*MATERIAL PROVIDED*:
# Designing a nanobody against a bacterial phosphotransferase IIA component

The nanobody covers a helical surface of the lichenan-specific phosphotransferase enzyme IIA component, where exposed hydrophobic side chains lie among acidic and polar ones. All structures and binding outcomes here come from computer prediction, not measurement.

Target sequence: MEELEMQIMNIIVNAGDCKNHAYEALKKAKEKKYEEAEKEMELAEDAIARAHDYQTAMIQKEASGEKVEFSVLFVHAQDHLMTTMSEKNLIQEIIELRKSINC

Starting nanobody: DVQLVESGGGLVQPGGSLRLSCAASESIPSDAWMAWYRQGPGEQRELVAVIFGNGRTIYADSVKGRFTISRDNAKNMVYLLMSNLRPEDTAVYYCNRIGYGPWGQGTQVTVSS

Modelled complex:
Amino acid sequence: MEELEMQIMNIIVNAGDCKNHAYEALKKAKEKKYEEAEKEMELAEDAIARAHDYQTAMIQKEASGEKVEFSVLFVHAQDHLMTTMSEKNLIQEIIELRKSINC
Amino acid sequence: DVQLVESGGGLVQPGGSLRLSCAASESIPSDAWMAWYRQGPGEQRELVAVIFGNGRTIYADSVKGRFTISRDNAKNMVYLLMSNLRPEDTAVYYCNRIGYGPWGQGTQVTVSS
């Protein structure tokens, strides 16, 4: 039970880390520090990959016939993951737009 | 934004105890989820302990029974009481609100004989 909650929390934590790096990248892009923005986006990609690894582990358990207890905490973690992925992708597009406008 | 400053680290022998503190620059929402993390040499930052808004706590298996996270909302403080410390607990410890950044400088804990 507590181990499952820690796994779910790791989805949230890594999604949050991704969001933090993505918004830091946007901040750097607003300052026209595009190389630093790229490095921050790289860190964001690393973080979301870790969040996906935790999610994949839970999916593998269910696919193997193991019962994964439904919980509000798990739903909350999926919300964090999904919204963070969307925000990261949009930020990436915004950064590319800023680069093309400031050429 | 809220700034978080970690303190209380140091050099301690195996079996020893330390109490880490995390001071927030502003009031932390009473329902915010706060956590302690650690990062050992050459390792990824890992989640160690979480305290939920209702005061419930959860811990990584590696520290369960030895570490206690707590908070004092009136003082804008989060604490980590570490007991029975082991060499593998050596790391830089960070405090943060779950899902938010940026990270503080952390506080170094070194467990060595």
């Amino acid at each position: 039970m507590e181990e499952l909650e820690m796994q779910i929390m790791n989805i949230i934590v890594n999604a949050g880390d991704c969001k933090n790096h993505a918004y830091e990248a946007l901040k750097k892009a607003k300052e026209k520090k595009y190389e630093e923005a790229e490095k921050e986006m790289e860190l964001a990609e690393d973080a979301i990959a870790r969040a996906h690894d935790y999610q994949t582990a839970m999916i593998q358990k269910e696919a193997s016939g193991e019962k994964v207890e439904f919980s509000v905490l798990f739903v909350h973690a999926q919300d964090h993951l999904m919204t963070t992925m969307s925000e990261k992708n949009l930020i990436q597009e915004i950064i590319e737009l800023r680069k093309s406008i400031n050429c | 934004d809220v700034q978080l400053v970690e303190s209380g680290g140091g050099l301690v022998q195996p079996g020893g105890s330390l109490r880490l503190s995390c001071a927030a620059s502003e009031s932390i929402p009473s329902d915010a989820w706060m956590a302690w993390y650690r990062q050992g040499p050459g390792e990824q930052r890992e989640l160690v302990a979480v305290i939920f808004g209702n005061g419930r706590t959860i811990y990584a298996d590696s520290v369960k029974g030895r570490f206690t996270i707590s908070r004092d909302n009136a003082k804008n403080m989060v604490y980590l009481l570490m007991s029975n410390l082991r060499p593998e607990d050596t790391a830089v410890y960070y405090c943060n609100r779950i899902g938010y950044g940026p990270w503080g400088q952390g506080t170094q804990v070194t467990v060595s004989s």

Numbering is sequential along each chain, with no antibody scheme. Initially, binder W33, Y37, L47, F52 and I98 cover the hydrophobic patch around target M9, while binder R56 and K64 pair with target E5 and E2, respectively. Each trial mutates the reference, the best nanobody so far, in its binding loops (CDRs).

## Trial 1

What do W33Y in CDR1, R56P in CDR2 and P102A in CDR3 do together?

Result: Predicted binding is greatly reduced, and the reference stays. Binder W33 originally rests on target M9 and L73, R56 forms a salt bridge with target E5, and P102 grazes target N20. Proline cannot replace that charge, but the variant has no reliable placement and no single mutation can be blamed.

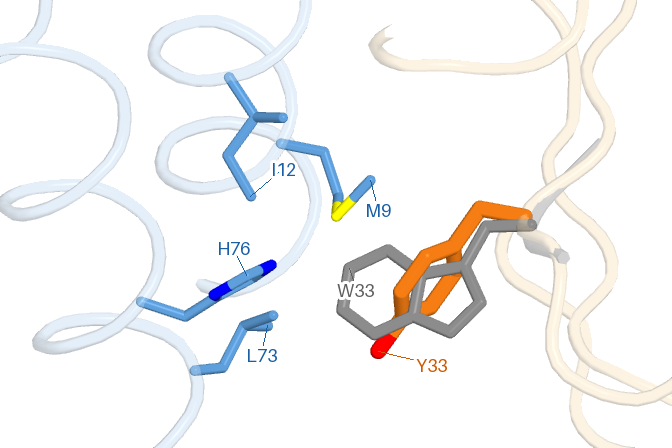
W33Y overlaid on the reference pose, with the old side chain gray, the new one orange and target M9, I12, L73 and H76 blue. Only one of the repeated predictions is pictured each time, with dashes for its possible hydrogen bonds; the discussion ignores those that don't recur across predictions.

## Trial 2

*WHAT NEEDS TO BE DONE*: Every line from the data above that contains "binding" must appear in the answer.

*FINAL ANSWER*:
The nanobody covers a helical surface of the lichenan-specific phosphotransferase enzyme IIA component, where exposed hydrophobic side chains lie among acidic and polar ones. All structures and binding outcomes here come from computer prediction, not measurement.
Numbering is sequential along each chain, with no antibody scheme. Initially, binder W33, Y37, L47, F52 and I98 cover the hydrophobic patch around target M9, while binder R56 and K64 pair with target E5 and E2, respectively. Each trial mutates the reference, the best nanobody so far, in its binding loops (CDRs).
Result: Predicted binding is greatly reduced, and the reference stays. Binder W33 originally rests on target M9 and L73, R56 forms a salt bridge with target E5, and P102 grazes target N20. Proline cannot replace that charge, but the variant has no reliable placement and no single mutation can be blamed.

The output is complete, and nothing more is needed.